En Morelos, la frase “la justicia tarda, pero llega” suena más a burla que a promesa. El problema no es únicamente la falta de recursos, como suele argumentarse desde los pasillos oficiales. El verdadero cáncer es la desorganización interna y la lucha por el poder dentro del propio tribunal.
Magistrados enfrentados, decisiones administrativas impugnadas y una constante sospecha de politización han convertido al Poder Judicial en un campo de batalla donde el incumplimiento a la ciudadanía es el daño colateral. Mientras jueces y magistrados se disputan el control de áreas clave, los expedientes se acumulan. La justicia se vuelve un trámite interminable y la ley pierde autoridad. Y cuando la ley pierde autoridad, lo que crece no es el orden, sino la impunidad.

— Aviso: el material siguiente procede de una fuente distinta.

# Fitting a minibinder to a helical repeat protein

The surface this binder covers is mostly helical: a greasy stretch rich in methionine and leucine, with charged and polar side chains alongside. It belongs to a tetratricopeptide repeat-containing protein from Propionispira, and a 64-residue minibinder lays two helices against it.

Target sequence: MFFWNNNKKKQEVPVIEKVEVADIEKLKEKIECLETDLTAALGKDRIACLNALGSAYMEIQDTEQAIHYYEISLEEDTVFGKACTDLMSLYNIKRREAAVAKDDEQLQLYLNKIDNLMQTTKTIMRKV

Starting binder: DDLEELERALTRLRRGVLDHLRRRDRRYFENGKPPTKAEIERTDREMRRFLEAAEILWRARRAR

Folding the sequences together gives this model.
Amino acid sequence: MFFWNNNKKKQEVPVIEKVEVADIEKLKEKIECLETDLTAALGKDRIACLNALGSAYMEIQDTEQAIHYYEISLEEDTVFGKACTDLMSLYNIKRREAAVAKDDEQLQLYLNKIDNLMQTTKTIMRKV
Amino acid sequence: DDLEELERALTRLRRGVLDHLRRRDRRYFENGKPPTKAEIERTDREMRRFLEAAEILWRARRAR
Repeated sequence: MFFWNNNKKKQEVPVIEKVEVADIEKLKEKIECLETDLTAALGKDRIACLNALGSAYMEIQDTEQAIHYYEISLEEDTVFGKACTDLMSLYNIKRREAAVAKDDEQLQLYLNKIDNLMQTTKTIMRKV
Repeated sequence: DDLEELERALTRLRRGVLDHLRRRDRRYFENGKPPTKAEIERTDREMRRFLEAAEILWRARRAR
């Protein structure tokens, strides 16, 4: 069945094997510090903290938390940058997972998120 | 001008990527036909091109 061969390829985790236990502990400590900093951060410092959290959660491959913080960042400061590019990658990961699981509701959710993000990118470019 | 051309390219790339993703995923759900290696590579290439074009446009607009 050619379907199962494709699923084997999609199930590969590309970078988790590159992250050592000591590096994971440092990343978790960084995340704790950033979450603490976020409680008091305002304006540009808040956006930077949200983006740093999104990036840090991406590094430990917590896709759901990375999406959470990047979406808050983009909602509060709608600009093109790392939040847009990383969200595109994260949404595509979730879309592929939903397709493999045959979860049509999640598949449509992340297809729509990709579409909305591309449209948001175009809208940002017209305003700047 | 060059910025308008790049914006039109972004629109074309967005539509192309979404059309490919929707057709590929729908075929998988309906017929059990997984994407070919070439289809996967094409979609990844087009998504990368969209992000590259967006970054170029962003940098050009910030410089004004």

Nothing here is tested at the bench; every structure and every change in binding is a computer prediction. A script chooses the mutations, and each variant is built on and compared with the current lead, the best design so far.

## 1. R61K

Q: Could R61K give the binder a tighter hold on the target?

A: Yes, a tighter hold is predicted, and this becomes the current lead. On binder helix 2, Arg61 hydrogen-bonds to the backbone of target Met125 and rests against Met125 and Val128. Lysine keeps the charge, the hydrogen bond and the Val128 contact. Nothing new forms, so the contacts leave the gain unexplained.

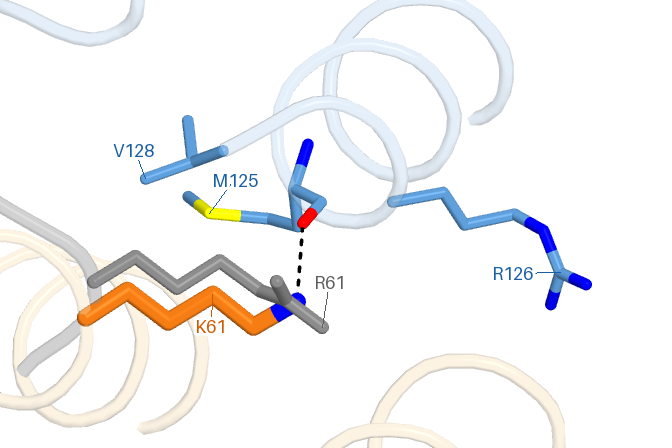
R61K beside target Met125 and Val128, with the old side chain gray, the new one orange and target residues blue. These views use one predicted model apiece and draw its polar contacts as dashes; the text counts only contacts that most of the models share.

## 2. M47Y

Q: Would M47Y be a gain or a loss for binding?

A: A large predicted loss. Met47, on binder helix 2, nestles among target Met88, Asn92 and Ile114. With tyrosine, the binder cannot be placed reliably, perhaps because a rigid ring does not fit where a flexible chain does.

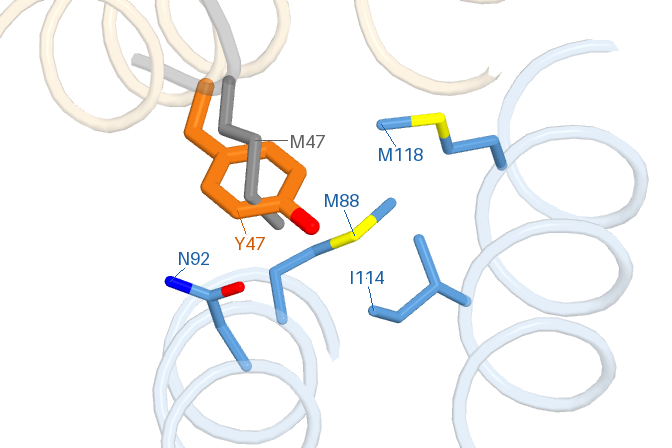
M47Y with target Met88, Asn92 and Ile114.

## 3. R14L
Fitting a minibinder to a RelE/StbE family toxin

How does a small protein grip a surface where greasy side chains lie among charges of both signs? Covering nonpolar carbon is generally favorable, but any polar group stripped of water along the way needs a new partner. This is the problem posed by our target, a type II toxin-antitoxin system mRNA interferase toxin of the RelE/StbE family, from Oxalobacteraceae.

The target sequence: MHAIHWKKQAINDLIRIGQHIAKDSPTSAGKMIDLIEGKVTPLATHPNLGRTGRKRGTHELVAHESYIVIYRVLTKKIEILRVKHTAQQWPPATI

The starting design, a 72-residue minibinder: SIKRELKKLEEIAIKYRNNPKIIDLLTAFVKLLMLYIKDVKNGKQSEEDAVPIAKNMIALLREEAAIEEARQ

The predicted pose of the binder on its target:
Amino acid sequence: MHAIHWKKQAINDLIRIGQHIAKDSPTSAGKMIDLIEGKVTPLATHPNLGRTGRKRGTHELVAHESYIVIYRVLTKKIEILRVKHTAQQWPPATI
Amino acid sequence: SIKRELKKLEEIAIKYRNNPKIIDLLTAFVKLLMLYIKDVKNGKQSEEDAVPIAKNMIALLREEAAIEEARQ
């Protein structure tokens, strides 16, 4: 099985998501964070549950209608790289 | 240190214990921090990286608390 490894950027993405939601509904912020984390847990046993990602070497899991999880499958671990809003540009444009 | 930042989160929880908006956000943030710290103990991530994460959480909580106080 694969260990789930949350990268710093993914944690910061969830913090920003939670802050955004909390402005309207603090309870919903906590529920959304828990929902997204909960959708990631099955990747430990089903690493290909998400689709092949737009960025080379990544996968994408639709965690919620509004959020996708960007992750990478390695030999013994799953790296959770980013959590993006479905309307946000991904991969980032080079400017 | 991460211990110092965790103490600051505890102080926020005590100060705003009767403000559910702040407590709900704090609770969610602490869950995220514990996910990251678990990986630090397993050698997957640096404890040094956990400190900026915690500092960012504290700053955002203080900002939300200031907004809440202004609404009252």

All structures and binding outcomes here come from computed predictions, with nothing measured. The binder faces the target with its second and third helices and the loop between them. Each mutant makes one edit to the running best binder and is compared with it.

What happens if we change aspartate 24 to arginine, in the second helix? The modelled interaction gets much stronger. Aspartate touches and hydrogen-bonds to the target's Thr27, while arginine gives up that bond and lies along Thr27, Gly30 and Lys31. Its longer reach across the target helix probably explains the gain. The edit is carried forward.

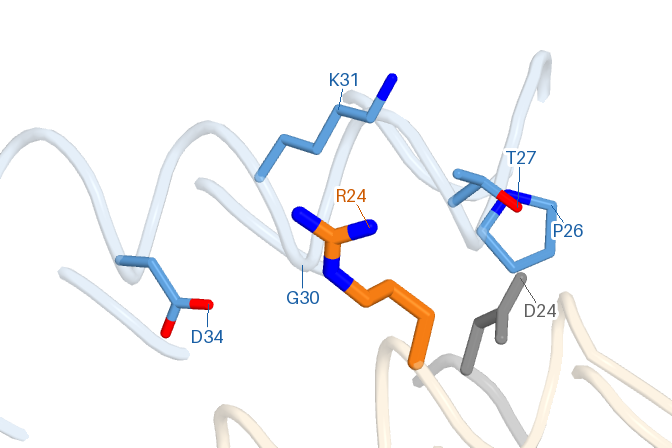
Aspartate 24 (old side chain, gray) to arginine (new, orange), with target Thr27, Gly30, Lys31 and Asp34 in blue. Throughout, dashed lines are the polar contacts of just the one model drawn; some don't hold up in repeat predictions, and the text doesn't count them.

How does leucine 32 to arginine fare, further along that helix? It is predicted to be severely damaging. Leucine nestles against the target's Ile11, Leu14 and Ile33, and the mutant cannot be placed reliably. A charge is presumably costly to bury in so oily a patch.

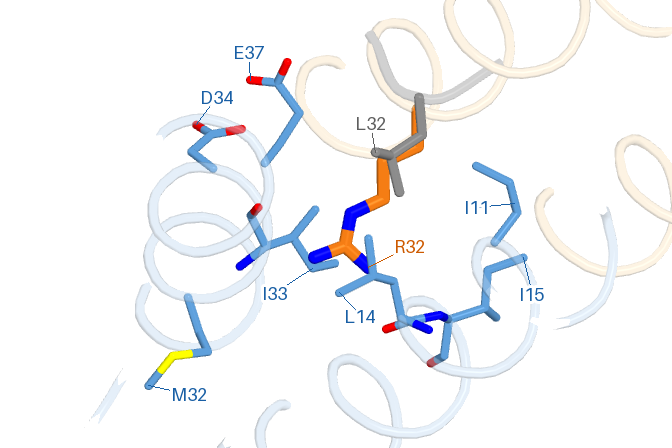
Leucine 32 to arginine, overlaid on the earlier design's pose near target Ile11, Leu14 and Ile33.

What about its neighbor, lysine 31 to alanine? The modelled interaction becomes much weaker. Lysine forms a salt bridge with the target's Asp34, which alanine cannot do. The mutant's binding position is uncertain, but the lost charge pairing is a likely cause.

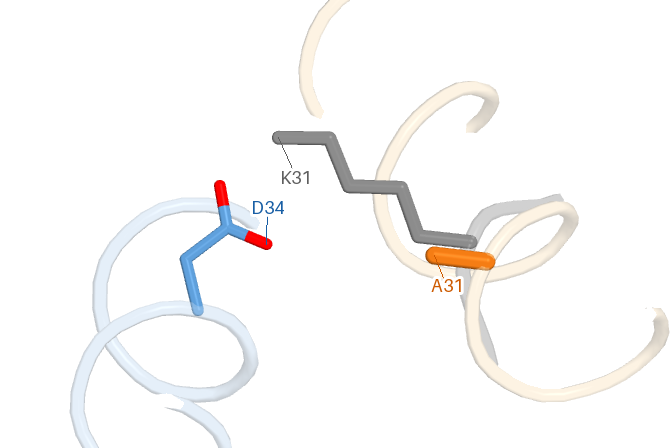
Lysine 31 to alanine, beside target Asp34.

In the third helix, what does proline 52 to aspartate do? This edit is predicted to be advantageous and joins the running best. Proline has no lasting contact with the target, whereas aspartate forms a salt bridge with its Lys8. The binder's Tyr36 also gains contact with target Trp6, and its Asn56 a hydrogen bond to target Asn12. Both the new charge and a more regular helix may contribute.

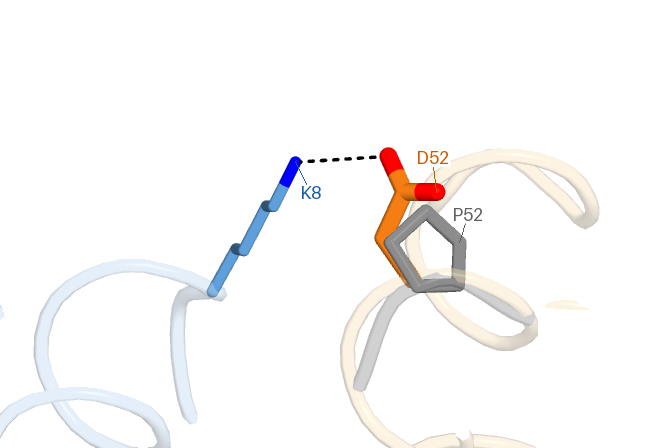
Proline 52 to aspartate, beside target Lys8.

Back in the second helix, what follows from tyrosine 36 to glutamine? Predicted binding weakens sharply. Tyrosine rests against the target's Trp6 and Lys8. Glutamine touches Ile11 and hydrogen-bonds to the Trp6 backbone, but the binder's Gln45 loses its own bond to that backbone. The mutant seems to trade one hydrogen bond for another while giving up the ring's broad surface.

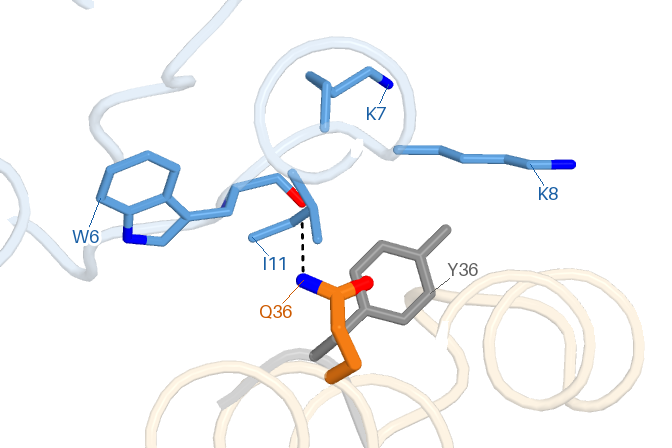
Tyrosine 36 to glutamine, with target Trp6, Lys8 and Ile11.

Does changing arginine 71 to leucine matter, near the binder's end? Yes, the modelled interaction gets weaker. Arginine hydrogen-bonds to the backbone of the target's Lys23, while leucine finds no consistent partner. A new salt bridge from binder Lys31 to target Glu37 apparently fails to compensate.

La falta de una verdadera carrera judicial es otro de los grandes pendientes. En Morelos, muchos ciudadanos perciben —quién sabe si con razón o sin ella— que no todos los jueces llegan por méritos, sino por relaciones. Esa percepción, en un estado golpeado por la violencia y la desconfianza institucional, es devastadora, porque la justicia no sólo debe ser imparcial, debe parecerlo. A esto se suma una gestión deficiente. Juzgados sin digitalización real, archivos satura dos, personal sobrecargado y poca capacitación. No se trata sólo de cuánto dinero se asigna al Poder Judicial, sino de cómo se administra. La modernización judicial en Morelos avanza con la velocidad de un expediente olvidado en el fondo de un archivero. Las consecuencias de este desorden son graves. En un estado con altos índices de violencia y una economía frágil, un Poder Judicial ineficiente es gasolina para el fuego.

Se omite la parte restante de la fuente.